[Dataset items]
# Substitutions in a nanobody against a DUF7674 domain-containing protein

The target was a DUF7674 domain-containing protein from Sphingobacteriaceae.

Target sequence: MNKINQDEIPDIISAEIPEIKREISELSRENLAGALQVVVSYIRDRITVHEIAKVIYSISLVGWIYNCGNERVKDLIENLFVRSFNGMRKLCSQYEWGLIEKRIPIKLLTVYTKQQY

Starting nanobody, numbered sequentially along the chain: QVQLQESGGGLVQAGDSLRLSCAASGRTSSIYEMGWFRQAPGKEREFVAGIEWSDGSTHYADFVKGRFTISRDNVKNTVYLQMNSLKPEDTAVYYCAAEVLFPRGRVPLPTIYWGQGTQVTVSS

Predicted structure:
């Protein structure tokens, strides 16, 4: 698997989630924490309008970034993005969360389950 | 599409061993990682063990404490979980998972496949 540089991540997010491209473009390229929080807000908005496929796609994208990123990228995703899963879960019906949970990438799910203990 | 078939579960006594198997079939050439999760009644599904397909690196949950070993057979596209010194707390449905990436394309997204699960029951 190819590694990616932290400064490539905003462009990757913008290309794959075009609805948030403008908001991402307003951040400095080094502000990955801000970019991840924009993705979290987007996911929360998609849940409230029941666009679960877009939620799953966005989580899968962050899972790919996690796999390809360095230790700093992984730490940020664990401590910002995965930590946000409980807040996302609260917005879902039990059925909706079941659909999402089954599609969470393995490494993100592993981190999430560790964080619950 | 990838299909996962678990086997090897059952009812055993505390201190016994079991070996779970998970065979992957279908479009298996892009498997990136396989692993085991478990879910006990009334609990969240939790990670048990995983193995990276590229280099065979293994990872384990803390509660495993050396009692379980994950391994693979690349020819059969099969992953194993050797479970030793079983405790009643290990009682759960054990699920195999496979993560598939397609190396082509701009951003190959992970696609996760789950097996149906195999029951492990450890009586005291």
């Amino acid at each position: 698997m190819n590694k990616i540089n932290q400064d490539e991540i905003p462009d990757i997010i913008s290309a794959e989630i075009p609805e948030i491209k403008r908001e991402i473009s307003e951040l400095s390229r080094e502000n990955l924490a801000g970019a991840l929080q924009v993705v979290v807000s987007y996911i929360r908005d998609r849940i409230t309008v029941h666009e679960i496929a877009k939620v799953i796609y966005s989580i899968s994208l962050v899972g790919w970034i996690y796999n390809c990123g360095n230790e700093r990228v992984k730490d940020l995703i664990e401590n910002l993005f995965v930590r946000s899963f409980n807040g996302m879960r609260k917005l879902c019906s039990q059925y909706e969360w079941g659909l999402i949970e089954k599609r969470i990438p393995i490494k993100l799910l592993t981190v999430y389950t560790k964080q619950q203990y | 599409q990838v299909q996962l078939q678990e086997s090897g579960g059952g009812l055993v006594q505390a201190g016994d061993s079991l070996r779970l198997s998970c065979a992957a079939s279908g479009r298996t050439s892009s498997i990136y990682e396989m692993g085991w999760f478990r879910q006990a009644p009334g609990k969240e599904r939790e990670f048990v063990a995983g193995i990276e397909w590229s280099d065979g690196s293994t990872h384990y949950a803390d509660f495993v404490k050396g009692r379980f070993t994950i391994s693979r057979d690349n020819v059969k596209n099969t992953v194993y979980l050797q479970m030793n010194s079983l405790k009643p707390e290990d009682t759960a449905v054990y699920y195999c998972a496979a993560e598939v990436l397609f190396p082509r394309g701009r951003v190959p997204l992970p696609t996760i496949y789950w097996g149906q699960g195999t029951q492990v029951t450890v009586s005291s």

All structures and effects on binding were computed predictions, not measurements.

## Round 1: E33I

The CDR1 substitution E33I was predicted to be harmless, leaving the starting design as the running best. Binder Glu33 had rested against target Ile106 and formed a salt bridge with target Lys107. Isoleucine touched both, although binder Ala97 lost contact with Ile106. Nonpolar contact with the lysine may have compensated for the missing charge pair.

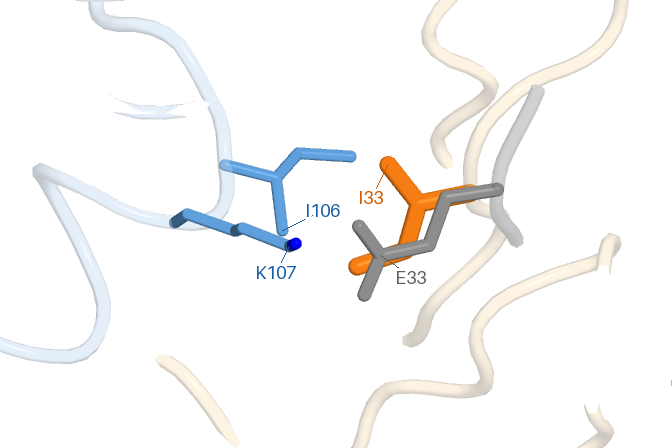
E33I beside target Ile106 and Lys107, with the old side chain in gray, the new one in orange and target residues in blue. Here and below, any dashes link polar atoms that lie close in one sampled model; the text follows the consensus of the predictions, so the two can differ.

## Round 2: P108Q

==

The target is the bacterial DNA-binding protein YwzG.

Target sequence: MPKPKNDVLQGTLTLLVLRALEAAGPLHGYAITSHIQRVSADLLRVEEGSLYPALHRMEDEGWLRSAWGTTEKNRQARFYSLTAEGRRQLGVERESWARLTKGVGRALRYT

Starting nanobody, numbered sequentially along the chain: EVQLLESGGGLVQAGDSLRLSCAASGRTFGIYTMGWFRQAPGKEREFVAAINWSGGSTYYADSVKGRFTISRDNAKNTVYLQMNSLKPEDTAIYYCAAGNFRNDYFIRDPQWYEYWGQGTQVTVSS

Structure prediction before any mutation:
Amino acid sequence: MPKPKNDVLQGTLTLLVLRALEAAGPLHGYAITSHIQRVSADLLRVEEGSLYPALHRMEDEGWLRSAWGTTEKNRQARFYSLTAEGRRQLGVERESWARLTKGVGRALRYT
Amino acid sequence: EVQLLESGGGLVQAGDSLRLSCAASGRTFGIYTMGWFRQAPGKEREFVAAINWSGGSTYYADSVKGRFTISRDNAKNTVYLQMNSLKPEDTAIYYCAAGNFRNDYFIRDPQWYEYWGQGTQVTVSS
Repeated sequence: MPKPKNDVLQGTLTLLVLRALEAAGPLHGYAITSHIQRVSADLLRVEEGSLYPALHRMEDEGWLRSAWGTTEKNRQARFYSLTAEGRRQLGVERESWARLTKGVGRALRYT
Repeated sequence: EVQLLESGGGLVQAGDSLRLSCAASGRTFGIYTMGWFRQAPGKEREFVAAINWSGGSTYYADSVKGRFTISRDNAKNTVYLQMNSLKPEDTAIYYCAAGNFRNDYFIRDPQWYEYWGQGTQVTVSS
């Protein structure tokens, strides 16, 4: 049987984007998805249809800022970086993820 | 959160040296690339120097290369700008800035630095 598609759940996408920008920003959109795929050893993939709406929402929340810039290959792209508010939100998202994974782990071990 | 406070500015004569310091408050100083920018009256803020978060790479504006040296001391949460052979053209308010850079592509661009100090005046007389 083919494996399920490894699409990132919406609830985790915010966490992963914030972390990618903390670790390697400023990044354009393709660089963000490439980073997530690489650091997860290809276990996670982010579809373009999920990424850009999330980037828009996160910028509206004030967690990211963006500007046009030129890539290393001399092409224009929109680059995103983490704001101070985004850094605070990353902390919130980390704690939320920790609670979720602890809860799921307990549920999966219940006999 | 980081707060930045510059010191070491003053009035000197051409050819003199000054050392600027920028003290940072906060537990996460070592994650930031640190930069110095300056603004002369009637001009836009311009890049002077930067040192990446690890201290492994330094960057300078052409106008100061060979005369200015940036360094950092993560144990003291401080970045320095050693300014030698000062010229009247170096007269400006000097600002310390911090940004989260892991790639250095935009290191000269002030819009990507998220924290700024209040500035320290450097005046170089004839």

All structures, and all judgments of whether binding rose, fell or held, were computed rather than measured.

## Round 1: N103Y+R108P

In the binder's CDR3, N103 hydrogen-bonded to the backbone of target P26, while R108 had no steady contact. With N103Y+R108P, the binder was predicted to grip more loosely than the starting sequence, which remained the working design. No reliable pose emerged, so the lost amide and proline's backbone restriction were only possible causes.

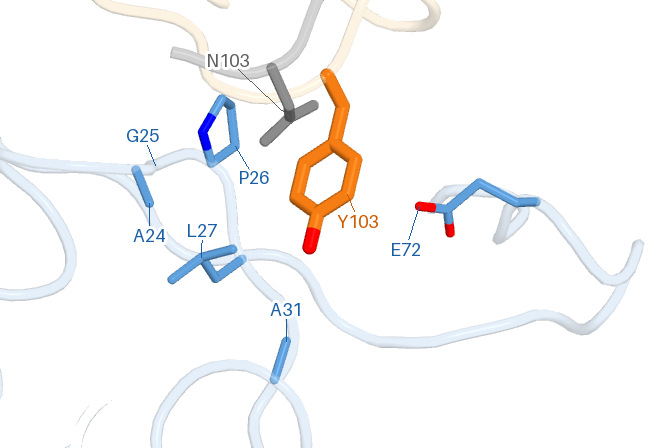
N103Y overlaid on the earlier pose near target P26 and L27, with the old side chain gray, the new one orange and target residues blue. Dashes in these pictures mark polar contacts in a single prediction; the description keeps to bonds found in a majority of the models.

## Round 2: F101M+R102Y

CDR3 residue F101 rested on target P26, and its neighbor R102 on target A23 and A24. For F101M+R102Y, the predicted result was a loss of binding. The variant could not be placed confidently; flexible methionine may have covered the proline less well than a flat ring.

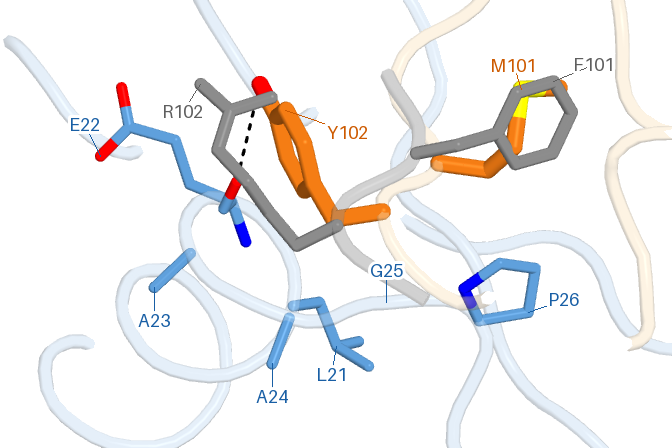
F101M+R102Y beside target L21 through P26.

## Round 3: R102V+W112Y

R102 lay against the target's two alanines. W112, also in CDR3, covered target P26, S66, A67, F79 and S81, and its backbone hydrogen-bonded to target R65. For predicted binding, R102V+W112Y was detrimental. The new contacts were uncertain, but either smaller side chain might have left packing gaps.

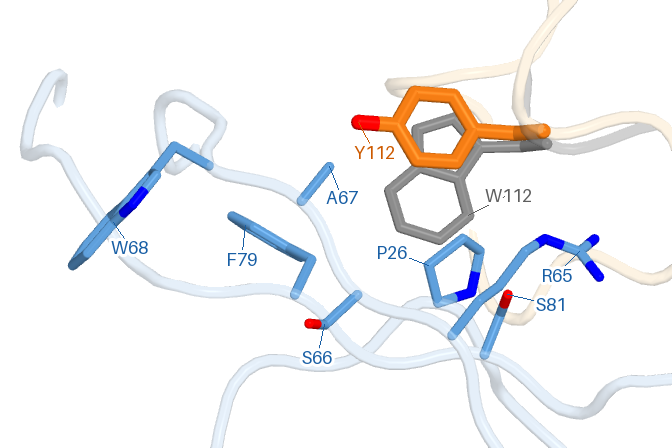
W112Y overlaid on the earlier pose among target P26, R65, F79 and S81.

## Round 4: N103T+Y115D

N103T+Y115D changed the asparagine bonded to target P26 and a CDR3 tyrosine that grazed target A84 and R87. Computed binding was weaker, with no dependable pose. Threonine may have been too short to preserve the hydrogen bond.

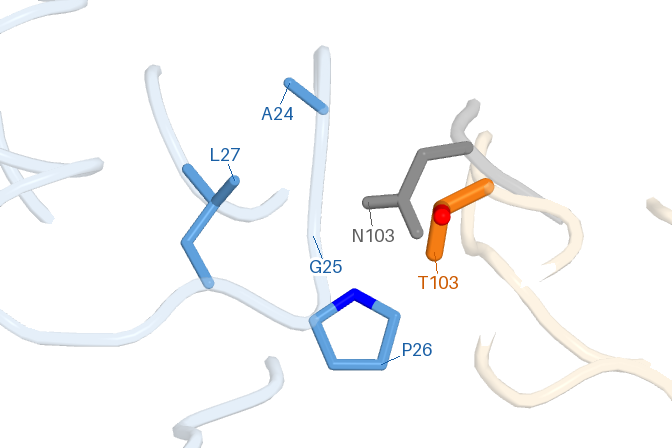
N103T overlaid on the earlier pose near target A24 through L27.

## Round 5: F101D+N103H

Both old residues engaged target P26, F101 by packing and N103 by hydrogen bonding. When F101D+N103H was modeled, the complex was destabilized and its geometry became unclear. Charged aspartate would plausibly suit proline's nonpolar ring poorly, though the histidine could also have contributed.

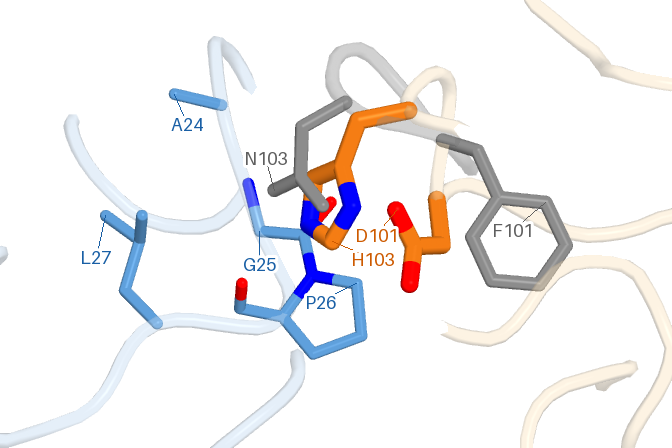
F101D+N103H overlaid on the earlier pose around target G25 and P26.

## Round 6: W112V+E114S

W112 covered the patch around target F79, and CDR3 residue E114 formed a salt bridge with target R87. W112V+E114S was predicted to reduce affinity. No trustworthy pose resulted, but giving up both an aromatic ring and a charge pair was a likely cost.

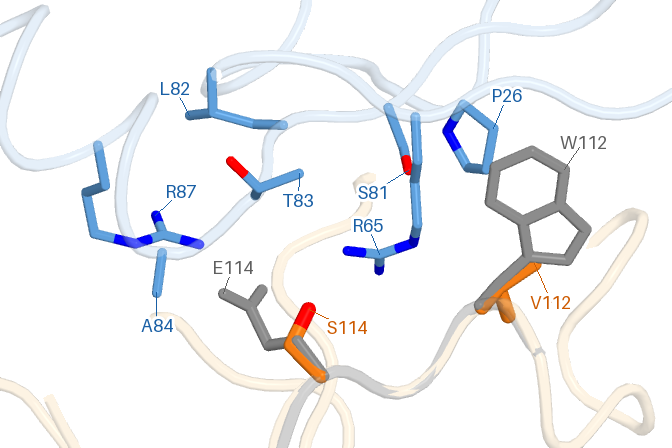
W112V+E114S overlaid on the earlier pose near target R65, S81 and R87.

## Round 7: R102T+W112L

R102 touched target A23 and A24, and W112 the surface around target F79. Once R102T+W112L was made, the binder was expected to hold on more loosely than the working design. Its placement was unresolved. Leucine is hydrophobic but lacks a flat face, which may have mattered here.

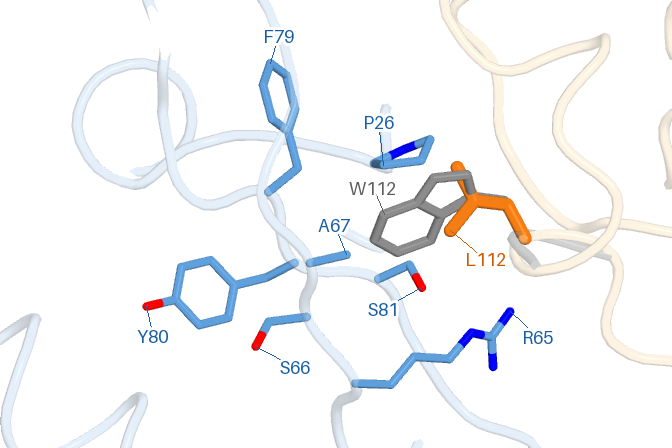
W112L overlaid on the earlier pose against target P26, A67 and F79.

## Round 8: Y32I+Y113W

...

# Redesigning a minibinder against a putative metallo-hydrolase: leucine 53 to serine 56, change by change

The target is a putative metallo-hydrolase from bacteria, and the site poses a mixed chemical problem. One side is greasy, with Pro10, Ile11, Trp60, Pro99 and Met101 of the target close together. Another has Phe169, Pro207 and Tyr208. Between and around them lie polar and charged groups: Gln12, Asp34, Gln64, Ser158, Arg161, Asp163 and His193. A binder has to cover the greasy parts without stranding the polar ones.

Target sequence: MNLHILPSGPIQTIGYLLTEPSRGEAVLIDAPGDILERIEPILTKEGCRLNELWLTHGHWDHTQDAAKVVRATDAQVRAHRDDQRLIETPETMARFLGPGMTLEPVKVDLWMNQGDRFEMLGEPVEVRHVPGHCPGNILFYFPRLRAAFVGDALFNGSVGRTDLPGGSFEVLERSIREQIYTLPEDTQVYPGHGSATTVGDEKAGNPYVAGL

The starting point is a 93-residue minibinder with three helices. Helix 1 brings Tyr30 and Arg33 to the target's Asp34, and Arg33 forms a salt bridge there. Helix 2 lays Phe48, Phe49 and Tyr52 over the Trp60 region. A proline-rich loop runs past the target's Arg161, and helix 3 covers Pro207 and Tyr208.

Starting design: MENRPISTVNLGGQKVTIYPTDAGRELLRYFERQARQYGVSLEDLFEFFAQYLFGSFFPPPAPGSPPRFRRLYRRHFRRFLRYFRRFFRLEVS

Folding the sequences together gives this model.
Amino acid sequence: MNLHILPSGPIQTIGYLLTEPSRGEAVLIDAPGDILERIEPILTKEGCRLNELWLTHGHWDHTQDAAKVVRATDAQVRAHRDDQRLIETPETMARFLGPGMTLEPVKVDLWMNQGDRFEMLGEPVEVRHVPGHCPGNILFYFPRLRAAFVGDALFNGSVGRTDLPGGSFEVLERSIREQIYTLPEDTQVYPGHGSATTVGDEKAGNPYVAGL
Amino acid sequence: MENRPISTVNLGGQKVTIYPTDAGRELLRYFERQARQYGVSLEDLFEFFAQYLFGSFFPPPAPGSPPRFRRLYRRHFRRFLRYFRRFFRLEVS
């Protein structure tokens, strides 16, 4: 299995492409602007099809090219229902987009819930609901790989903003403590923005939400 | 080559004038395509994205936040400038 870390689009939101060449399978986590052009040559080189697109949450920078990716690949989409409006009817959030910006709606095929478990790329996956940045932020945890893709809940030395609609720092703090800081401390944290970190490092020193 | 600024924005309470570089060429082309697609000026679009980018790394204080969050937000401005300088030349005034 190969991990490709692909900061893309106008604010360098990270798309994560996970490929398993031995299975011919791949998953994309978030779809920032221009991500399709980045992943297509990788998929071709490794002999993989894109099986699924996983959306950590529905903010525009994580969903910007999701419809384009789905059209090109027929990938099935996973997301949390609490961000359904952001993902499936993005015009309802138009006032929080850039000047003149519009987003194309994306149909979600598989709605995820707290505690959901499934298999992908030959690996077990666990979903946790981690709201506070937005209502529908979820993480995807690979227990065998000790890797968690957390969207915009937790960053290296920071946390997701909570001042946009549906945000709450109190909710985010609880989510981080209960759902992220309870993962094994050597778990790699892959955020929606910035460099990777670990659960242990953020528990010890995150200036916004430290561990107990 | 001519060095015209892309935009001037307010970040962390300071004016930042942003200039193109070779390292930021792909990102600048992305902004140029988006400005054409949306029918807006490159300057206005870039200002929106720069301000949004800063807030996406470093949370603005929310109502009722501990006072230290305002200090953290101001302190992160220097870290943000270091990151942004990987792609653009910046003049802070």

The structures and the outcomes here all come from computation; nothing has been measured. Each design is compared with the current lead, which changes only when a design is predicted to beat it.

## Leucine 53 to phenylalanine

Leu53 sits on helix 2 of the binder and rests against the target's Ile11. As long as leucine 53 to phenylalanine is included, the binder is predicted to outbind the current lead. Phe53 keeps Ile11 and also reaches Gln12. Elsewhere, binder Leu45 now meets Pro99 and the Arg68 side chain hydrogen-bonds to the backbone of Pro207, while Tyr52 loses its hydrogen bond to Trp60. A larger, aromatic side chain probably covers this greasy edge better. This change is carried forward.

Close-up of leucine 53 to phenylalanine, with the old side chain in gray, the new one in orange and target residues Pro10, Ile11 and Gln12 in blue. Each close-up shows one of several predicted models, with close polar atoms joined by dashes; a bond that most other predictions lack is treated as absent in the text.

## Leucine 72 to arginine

▶ _What the task requires_
Could you write out exactly the lines of the data above that run from the one holding "N103Y overlaid on" to the one holding "## Round 4: N103T+Y115D", with both ends in and all pictures out?

▶ _Written answer_
N103Y overlaid on the earlier pose near target P26 and L27, with the old side chain gray, the new one orange and target residues blue. Dashes in these pictures mark polar contacts in a single prediction; the description keeps to bonds found in a majority of the models.

## Round 2: F101M+R102Y

CDR3 residue F101 rested on target P26, and its neighbor R102 on target A23 and A24. For F101M+R102Y, the predicted result was a loss of binding. The variant could not be placed confidently; flexible methionine may have covered the proline less well than a flat ring.

F101M+R102Y beside target L21 through P26.

## Round 3: R102V+W112Y

R102 lay against the target's two alanines. W112, also in CDR3, covered target P26, S66, A67, F79 and S81, and its backbone hydrogen-bonded to target R65. For predicted binding, R102V+W112Y was detrimental. The new contacts were uncertain, but either smaller side chain might have left packing gaps.

W112Y overlaid on the earlier pose among target P26, R65, F79 and S81.

## Round 4: N103T+Y115D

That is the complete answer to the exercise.